* **EXERCISE PROMPT**
Copy out each line of the data that holds the word "type".
**** DATA LISTING
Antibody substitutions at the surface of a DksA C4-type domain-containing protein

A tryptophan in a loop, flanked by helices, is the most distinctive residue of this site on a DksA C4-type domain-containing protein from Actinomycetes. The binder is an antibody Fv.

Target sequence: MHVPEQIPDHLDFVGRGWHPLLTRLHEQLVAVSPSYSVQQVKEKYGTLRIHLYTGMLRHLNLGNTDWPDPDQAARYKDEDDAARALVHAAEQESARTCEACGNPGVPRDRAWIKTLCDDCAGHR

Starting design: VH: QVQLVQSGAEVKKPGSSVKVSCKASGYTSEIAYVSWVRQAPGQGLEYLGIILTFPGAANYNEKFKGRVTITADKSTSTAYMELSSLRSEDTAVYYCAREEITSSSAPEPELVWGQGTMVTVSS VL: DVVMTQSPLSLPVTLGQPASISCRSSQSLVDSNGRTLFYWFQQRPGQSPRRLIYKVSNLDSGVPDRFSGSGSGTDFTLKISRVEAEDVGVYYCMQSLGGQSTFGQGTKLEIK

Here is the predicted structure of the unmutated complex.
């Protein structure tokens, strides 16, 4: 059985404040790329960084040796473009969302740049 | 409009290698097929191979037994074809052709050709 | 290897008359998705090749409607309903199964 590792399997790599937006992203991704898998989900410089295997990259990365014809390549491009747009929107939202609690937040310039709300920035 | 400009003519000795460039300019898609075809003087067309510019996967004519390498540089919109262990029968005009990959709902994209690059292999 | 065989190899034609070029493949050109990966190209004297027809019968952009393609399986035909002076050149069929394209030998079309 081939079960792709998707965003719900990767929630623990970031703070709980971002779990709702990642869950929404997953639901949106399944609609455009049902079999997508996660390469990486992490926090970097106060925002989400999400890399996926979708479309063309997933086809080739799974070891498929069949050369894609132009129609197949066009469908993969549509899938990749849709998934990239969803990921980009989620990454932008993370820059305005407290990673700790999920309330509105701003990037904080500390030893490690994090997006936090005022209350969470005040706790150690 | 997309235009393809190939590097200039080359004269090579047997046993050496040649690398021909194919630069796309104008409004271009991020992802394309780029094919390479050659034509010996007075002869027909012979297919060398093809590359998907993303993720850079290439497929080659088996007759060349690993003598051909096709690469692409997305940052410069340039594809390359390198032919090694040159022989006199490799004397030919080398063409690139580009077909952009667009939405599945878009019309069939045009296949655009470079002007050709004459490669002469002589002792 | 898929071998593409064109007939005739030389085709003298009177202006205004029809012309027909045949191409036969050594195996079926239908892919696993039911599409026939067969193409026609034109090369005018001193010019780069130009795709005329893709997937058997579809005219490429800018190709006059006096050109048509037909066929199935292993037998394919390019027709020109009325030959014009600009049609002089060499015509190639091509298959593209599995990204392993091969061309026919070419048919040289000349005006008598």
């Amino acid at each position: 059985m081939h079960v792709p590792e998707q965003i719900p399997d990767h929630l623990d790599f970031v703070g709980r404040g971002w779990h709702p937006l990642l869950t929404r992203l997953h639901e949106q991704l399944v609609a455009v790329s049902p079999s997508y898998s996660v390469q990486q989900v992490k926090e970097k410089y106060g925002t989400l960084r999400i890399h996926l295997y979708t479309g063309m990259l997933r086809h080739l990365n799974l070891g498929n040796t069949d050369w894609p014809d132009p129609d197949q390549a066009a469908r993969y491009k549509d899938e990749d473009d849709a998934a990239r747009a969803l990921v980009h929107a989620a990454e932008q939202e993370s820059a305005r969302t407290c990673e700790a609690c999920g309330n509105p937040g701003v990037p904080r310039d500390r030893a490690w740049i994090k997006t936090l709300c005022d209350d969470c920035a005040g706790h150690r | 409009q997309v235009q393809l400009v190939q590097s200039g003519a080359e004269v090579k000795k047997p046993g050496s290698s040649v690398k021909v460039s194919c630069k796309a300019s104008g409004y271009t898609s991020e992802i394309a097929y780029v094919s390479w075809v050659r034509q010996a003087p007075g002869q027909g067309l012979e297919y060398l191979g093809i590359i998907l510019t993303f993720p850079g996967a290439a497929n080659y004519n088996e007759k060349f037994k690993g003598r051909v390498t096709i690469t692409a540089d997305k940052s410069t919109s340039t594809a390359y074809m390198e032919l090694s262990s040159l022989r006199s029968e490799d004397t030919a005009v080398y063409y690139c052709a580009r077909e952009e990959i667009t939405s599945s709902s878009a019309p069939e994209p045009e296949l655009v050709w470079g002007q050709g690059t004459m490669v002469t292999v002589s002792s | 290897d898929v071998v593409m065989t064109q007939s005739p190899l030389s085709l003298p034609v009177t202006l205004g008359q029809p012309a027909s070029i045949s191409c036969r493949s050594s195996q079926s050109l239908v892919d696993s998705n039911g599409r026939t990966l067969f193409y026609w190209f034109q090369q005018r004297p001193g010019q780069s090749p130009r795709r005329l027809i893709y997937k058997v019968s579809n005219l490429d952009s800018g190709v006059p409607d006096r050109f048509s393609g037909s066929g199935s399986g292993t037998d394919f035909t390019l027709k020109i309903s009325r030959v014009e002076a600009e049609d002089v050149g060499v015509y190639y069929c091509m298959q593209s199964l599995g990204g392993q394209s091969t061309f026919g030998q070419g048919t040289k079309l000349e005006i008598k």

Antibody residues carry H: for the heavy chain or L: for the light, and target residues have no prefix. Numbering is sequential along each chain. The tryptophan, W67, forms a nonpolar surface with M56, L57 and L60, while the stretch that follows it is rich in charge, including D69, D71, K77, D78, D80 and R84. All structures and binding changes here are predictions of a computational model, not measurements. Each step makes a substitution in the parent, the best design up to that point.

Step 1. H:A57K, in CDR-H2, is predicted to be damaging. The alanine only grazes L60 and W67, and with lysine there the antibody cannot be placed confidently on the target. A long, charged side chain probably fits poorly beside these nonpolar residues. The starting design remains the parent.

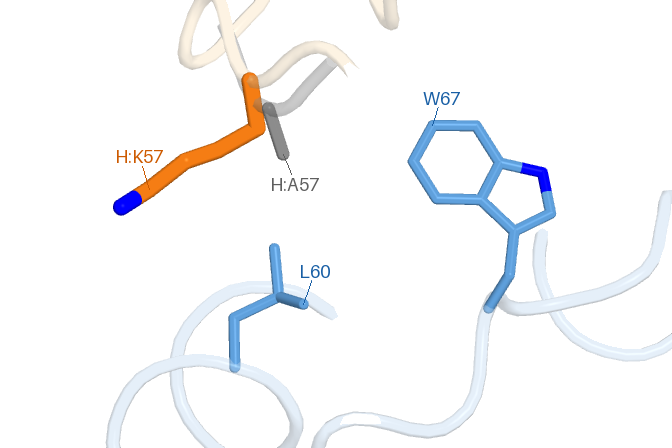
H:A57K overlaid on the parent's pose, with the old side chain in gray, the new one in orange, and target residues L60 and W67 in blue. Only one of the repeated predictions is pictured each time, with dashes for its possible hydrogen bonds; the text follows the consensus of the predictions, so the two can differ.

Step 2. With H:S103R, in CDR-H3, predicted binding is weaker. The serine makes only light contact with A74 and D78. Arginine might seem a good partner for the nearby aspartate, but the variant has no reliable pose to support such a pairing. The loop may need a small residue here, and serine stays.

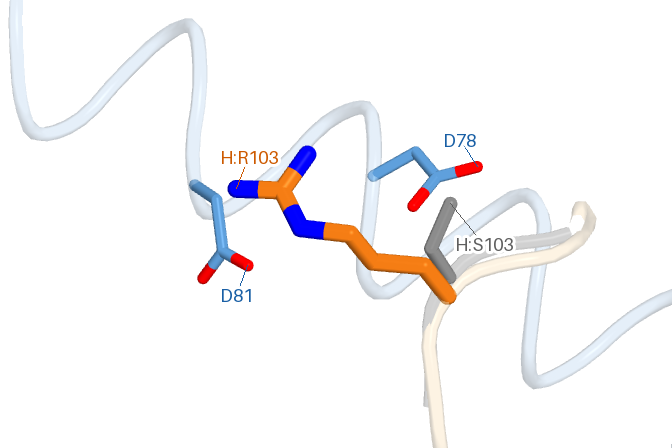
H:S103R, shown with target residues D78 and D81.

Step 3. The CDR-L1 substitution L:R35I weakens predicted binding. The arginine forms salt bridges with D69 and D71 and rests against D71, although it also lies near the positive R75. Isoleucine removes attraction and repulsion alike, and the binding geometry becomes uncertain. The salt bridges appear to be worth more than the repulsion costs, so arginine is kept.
********
* **RESULT FOR THIS EXERCISE**
Antibody substitutions at the surface of a DksA C4-type domain-containing protein
A tryptophan in a loop, flanked by helices, is the most distinctive residue of this site on a DksA C4-type domain-containing protein from Actinomycetes. The binder is an antibody Fv.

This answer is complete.